Mijlpaal op tien kilometer van Voorburg
Als je niet beter wist, zou je kunnen denken dat de Romeinen in Nederland de basis hebben gelegd voor de ANWB. Langs het uitgebreide wegennet dat zij aanlegden om hun legers gemakkelijk te kunnen verplaatsen, zetten zij op regelmatige afstand mijlpalen neer waarop stond hoe ver het nog was naar de dichtstbijzijnde grote plaats. Zoals de ANWB dat vele eeuwen later zou doen met zijn borden.
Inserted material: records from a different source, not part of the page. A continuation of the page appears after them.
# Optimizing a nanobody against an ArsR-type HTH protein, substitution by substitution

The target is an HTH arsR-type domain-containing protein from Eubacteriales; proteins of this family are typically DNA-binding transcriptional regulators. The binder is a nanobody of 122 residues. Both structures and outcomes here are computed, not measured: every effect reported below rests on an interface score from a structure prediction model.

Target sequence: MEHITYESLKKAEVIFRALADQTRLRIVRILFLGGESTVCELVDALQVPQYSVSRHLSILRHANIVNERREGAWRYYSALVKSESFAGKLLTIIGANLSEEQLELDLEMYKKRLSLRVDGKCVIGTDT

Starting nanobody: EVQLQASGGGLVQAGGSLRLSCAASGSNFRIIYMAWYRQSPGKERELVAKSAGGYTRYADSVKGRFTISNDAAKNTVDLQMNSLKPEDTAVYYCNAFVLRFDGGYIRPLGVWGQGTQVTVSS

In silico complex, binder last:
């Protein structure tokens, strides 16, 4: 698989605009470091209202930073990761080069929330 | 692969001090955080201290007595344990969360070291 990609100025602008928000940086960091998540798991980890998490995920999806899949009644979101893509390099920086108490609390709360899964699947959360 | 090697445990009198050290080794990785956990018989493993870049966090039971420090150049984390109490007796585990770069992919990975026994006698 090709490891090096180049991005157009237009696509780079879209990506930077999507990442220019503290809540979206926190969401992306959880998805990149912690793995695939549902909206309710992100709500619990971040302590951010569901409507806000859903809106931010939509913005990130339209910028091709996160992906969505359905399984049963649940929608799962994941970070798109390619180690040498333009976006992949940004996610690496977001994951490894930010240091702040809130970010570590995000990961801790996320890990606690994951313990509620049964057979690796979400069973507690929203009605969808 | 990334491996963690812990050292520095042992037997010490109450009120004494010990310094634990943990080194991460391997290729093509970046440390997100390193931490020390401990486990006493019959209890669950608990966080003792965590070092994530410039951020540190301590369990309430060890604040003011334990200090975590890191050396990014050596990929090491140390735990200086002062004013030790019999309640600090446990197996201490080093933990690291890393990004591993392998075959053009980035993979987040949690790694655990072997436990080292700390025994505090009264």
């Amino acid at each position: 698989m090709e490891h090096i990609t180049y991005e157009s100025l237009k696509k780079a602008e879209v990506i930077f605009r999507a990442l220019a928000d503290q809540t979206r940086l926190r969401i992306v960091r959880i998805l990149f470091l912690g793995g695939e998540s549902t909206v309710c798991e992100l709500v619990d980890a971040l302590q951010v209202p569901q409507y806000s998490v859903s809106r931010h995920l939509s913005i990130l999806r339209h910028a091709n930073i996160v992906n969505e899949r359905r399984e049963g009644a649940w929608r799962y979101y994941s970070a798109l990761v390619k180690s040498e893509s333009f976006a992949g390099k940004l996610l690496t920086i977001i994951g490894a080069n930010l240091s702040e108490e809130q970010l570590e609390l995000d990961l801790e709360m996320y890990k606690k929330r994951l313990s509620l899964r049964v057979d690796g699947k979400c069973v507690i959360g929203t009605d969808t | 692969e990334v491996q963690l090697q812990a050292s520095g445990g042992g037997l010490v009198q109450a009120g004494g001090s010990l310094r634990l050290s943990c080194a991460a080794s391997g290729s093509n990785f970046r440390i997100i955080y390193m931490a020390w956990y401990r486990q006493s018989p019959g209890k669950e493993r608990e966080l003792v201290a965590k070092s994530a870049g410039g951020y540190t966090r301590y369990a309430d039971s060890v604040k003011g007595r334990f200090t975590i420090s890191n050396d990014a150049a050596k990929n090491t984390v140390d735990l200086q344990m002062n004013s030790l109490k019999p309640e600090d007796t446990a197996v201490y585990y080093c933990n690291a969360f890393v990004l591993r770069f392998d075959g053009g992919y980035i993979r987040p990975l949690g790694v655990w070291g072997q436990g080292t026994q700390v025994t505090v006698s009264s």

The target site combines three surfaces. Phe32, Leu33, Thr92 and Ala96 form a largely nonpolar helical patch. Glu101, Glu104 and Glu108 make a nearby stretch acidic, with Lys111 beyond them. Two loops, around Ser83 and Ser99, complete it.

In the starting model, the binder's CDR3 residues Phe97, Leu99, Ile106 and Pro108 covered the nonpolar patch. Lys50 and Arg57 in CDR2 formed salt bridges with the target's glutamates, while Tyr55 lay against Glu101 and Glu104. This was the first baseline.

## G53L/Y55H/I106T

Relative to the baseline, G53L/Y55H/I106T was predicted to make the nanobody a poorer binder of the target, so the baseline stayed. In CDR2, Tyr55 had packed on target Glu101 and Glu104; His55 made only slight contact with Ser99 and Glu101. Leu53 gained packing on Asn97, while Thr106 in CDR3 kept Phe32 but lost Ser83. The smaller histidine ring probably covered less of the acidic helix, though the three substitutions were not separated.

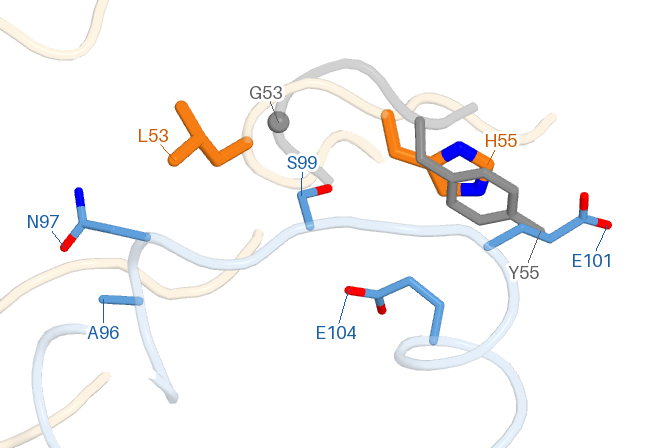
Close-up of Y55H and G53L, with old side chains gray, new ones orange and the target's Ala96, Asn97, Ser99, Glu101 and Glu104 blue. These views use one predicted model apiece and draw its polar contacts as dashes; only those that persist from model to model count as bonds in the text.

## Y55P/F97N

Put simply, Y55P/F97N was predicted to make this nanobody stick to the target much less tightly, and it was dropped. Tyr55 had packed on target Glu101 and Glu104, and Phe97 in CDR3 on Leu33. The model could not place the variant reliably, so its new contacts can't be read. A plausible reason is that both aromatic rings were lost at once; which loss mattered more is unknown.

Stenen zuilen met inscriptie
De mijlpalen waren grote stenen zuilen die werden geplaatst bij de aanleg of reparatie van een weg. De inscriptie op zo’n zuil was voor het grootste deel gewijd aan de namen en titels van de keizer die de mijlpaal had laten plaatsen. De hier afgebeelde kalkstenen mijlpaal (205 centimeter hoog) vormt daarop geen uitzondering. De tekst op de zuil luidt in vertaling: ‘Aan keizer Marcus Aurelius Antonius, opperheerser, hogepriester, voor de zestiende maal volkstribuun, voor de derde maal consul, en aan keizer Lucius Aurelius Verus, opperheerser, voor de tweede maal volkstribuun, voor de tweede maal consul. Vanaf Municipium Aelium Canafatium 7 (of 12) mijlen.’
Forum Hadriani
De mijlpaal is in 162 na Chr. geplaatst onder het bewind van de twee genoemde keizers. Municipium Aelium Canafatium is de officiële naam van Forum Hadriani, de hoofdstad van de Cananefaten, een inheemse stam die een deel van het huidige Zuid-Holland bewoonde. De stad is genoemd naar haar stichter, keizer Hadrianus, die in 120 na Chr. dit gebied bezocht. Uit opgravingen is gebleken dat de stad gelegen moet hebben op het landgoed Arentsburg in Voorburg. Dat ligt ongeveer zeven Romeinse mijlen van de vermoedelijke vindplaats van de mijlpaal. Een Romeinse mijl staat gelijk aan 1478 meter.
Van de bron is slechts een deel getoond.